Published in final edited form as: Bone. 2013 Apr 16;55(2):288–291. doi: 10.1016/j.bone.2013.04.006

EFFECT OF AGE ON MECHANICAL PROPERTIES OF THE COLLAGEN PHASE IN DIFFERENT ORIENTATIONS OF HUMAN CORTICAL BONE

Huijie Leng 1, Michael J Reyes 2, Neil X Dong 3, Xiaodu Wang 2
PMCID: PMC3679220  NIHMSID: NIHMS469167  PMID: 23598045

Abstract

The collagen phase plays an important role in mechanical behaviors of cortical bone. However, aging effects on the mechanical behavior of the collagen phase is still poorly understood. In this study, micro-tensile tests were performed on demineralized human cortical bone samples from young, middle-aged, and elderly donors and aging effects on the mechanical properties of the collagen phase in different orientations (i.e. longitudinal and transverse directions of bone) were examined. The results of this study indicated that the elastic modulus and ultimate strength of the demineralized bone specimens decreased with aging in both the longitudinal and transverse orientations. However, the failure strain exhibited no significant changes in both orientations regardless of aging. These results suggest that the stiffness and strength of the collagen phase in bone are deteriorated with aging in both longitudinal and transverse directions. However, the aging effect is not reflected in the failure strain of the collagen phase in both longitudinal and transverse orientations, implying that the maximum sustainable deformation of the collagen phase is independent of aging and orientation.
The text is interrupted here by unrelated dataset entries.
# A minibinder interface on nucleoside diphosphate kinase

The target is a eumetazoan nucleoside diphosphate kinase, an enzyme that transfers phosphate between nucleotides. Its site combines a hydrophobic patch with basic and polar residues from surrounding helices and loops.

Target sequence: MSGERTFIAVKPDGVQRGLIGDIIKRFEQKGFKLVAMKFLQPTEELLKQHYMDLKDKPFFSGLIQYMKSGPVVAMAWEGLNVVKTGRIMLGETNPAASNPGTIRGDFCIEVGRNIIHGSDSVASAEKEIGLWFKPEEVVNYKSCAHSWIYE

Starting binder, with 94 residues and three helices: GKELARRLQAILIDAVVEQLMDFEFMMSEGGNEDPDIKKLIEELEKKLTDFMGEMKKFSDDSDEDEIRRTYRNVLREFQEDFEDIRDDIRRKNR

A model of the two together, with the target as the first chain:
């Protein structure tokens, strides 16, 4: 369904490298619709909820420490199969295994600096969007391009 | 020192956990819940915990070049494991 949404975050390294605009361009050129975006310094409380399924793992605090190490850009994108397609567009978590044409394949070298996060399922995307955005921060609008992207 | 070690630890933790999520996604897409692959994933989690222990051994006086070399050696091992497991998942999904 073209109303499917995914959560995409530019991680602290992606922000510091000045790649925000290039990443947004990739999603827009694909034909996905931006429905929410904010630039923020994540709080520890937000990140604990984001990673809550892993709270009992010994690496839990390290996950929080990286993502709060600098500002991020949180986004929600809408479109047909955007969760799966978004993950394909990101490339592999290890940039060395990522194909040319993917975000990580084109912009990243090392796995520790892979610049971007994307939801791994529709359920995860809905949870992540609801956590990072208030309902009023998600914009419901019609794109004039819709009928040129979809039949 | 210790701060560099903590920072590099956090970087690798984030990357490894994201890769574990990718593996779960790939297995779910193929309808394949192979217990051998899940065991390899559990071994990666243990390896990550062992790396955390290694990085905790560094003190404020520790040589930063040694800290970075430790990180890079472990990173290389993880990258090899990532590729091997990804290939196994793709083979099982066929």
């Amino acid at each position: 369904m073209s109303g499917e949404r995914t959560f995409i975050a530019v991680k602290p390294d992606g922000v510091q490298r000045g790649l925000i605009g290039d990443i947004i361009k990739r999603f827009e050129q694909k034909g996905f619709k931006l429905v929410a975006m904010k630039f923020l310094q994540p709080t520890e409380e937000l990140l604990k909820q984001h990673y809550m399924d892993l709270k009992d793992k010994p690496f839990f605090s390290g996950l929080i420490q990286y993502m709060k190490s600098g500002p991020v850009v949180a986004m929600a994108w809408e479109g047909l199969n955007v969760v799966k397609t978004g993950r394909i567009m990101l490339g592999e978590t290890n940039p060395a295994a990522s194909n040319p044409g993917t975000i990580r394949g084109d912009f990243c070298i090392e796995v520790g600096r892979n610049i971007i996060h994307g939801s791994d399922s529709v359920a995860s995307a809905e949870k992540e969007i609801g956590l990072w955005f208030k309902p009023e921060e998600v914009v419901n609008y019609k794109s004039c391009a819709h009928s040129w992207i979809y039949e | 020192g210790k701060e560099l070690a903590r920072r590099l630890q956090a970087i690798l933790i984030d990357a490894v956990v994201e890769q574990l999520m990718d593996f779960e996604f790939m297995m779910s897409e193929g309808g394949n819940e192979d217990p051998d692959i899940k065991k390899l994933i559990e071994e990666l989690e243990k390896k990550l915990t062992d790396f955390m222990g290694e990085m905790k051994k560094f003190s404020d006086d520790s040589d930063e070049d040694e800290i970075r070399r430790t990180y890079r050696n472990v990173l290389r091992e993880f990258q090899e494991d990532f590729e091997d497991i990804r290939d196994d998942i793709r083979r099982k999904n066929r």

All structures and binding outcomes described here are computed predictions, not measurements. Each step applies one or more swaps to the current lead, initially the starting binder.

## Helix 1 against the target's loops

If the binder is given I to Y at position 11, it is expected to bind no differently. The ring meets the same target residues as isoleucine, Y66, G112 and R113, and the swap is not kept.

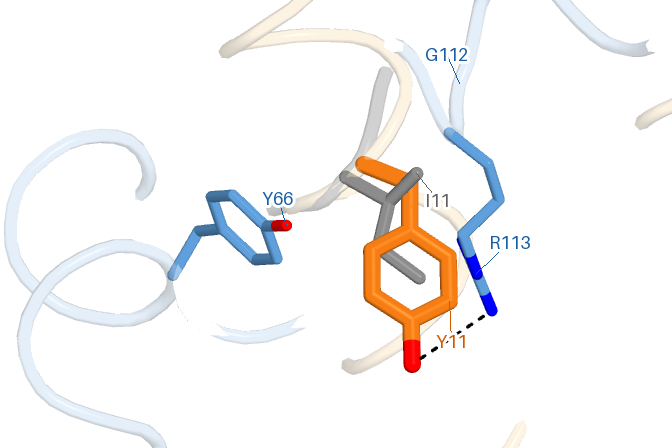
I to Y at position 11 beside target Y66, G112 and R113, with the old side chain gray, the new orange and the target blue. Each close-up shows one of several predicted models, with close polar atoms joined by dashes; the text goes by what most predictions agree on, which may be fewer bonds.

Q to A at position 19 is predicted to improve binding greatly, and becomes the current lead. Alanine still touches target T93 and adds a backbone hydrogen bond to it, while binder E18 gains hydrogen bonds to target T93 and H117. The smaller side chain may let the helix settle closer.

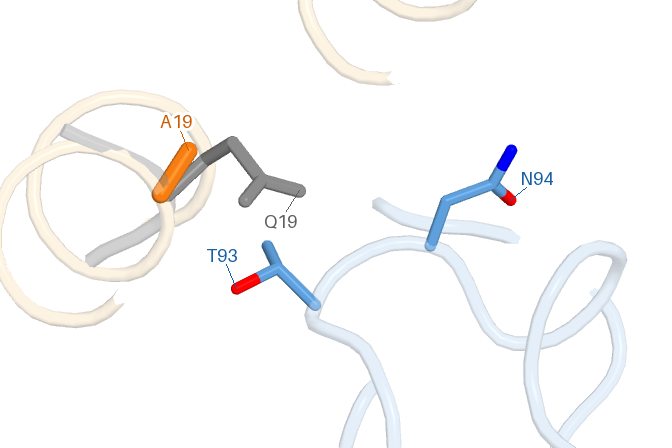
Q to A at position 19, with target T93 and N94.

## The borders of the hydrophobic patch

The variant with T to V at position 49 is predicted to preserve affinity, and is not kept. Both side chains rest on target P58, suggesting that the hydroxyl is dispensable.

Keywords: Bone, collagen, orientation, aging, strength, failure strain

INTRODUCTION

Bone is a composite material consisting of collagen fibrils, mineral phase, and water [1]. Changes in each of the constituents may inflict significant effects on the fragility of bone. Among them, the mineral phase with greater elastic modulus (~100GPa) imparts rigidity to bone and makes bone behave anisotropically due to the anisotropic nature and uneven distribution of mineral crystals in different orientations [2]. In the past, the effect of the mineral phase in bone was mainly considered when studying the age-related degradation of bone mechanical properties, such as bone mass loss and the decreased bone mineral density [3, 4]. However, recent studies have found that the collagen phase may also play a significant role in the mechanical behavior of bone [510].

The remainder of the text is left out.